Concernant la récupération des territoires spoliés par l’Espagne, Hassan II disait: « Le Maroc
de tout temps n'a jamais réclamé que ce qui lui appartient ». Ainsi, le droit de reconquérir la
souveraineté marocaine sur ces territoires semble légitime et ne vise qu’à mettre fin à une
situation anachronique qui joue constamment en défaveur du Maroc.
Après la récupération de Tarfaya, Sidi Ifni et le Sahara, il reste à récupérer les enclaves
marocaines occupées par l'Espagne depuis le début du XVIe siècle au Nord du pays. Ces
enclaves sont : Sebta et Mélilia et 6 îles, que l’Espagne les considère une partie intégrante de
son territoire et sa souveraineté, lui permettant d'avoir un double accès stratégique au Nord et
au Sud du détroit, ainsi que la surveillance des zones au large de leurs côtes. Alors que pour le
72
Maroc c’est un leg colonial qui doit être résolu, comme s’était le cas avec d’autres différends
territoriaux auparavant résolu par le dialogue et la concertation.
La carte ci-dessous, nous montre les territoires encore occupés par l’Espagne au Nord du
Maroc. Elle fait apparaître les deux villes de Sebta et Mélilia ; les îles : Persil, Peñón de Velez
de la Gomera, Peñón d’Al Hoceima ; d’Elboran, les îles Jaâfarines.
Carte n° 1 : les territoires encore occupés par l’Espagne au Nord du Maroc
III.1 : L’île Badis ou le rocher Peñon de Vélez de La Gomera
Cette presqu’île située à 30 km d’Al Hoceïma, d’une superficie de 1,9 hectares, attachée au
territoire marocain par banc de sable de 85 mètres de long.
Après une première occupation qui a duré du 23 juillet 1508 au 20 décembre 1522, par Pedro
Navarro, qui procède à sa fortification. Le commandant de la garnison, Juan de Villalobos, voyant
approcher une flotte qu'il croyait d'Andalousie ouvre les portes du rocher et livre la ville à des navires
envoyés par les Wattassides. À la fin d'octobre 1525, le futur vice-roi de Navarre, Lui Hurtado de
Mendoza y Pacheco, Marquis de Mondéjar, a échoué dans son intention de récupérer le Peñón de
Vélez de la Gomera.
En juillet 1563, une nouvelle expédition sans succès sous le commandement de Sancho de
Leiva y Ladrón de Guevara.
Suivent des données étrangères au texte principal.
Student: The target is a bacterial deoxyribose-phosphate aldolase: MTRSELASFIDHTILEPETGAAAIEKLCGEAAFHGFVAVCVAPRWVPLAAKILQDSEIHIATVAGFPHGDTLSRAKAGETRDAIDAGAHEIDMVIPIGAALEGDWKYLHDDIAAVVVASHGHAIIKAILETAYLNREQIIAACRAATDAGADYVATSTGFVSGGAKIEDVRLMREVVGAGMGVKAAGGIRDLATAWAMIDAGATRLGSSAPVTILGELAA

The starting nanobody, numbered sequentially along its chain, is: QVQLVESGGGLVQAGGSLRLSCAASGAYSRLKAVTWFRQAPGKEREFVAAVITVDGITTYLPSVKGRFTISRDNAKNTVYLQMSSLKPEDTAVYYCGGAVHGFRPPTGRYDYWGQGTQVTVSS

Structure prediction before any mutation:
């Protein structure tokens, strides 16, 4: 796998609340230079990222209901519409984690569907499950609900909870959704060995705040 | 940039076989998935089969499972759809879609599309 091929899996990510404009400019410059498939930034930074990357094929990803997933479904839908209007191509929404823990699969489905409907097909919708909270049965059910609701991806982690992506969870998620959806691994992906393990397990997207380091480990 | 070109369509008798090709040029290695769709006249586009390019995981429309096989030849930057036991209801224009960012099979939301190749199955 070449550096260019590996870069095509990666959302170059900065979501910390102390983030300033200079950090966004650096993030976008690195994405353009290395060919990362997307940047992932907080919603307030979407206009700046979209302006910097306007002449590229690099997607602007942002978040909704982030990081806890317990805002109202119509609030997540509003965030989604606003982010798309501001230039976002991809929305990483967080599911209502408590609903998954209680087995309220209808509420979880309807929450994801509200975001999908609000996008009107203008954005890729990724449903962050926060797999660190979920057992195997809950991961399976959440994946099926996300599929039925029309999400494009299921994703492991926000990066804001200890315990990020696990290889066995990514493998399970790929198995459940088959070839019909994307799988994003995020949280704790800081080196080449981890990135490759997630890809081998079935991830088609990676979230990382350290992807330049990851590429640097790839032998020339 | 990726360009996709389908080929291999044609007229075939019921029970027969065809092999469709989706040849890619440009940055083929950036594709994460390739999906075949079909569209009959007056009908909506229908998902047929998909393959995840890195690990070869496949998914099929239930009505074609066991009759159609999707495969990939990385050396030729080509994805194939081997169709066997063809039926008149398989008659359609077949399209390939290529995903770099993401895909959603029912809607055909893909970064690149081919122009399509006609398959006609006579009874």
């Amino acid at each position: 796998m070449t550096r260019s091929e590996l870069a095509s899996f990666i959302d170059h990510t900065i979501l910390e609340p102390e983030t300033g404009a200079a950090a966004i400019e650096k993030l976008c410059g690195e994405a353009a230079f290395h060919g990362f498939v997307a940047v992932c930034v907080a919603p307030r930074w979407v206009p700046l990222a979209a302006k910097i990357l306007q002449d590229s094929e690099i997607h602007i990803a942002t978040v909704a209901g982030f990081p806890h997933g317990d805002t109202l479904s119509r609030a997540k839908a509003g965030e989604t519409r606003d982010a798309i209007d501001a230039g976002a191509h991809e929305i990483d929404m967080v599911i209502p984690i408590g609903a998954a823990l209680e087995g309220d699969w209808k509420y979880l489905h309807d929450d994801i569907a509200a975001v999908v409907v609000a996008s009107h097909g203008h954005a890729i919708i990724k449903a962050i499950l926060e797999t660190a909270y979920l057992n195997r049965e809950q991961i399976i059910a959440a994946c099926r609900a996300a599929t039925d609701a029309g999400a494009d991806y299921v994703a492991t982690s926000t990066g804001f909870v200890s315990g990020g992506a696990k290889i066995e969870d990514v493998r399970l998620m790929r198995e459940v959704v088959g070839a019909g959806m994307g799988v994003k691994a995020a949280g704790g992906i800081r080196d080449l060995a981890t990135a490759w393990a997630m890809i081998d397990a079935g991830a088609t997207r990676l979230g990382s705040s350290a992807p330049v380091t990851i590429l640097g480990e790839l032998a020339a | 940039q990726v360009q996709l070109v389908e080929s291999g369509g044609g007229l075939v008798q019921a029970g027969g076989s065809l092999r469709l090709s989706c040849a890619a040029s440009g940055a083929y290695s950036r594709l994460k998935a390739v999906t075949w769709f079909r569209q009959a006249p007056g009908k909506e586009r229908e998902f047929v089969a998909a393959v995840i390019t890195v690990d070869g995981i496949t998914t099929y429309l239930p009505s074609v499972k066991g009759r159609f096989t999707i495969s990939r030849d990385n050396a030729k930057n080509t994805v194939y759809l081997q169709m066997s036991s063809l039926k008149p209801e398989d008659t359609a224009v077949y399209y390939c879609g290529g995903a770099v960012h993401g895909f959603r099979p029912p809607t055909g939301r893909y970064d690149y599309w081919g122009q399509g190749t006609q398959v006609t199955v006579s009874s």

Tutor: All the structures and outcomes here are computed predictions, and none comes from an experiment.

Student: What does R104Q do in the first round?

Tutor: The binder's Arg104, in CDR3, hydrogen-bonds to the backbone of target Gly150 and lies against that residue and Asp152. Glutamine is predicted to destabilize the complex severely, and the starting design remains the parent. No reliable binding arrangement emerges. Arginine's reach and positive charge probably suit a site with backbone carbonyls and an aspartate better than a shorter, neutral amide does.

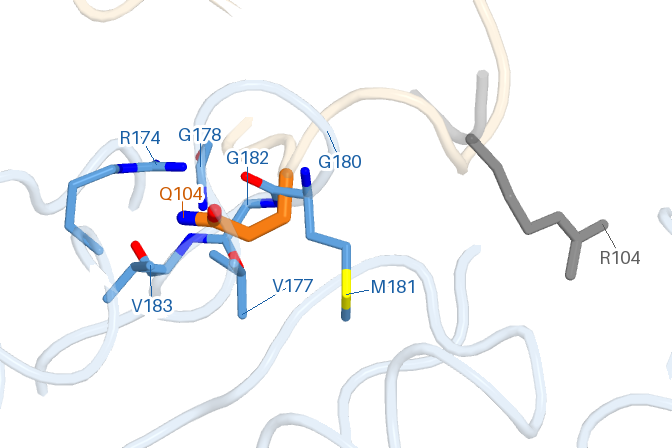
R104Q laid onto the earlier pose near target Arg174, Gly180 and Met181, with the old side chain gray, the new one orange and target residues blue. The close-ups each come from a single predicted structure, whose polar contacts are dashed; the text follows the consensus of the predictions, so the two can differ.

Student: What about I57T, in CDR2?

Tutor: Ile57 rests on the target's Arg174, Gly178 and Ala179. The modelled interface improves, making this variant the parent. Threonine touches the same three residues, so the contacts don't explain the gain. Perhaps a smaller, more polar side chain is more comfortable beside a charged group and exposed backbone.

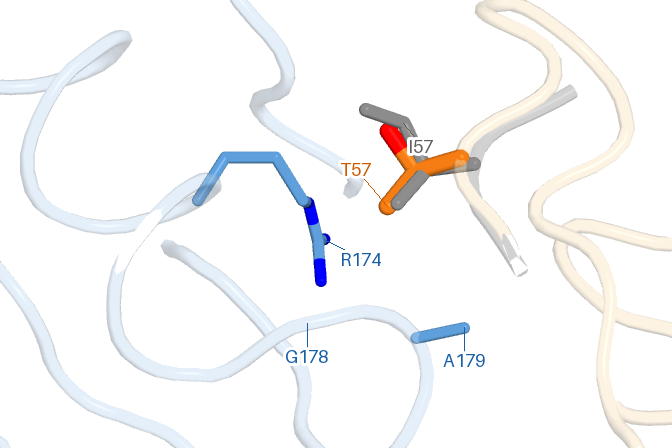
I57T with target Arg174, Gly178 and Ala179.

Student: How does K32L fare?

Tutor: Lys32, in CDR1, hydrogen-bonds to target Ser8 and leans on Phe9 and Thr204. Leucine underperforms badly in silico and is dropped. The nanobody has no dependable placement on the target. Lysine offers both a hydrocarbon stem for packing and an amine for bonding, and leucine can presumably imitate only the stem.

En 1564, Philippe II roi d'Espagne est furieux contre les attaques
des pirates turcs qui ont fait de Badis leur port d'attache et delà, organisaient leurs attaques,
qui menaçaient même Valence. En septembre de cette même année, il lança une attaque
contre la garnison, massacra les 150 Turcs qui s’y trouvaient, reprend le peñón de Vélez de la
Gomera qui restera occupé par l’Espagne depuis cette date.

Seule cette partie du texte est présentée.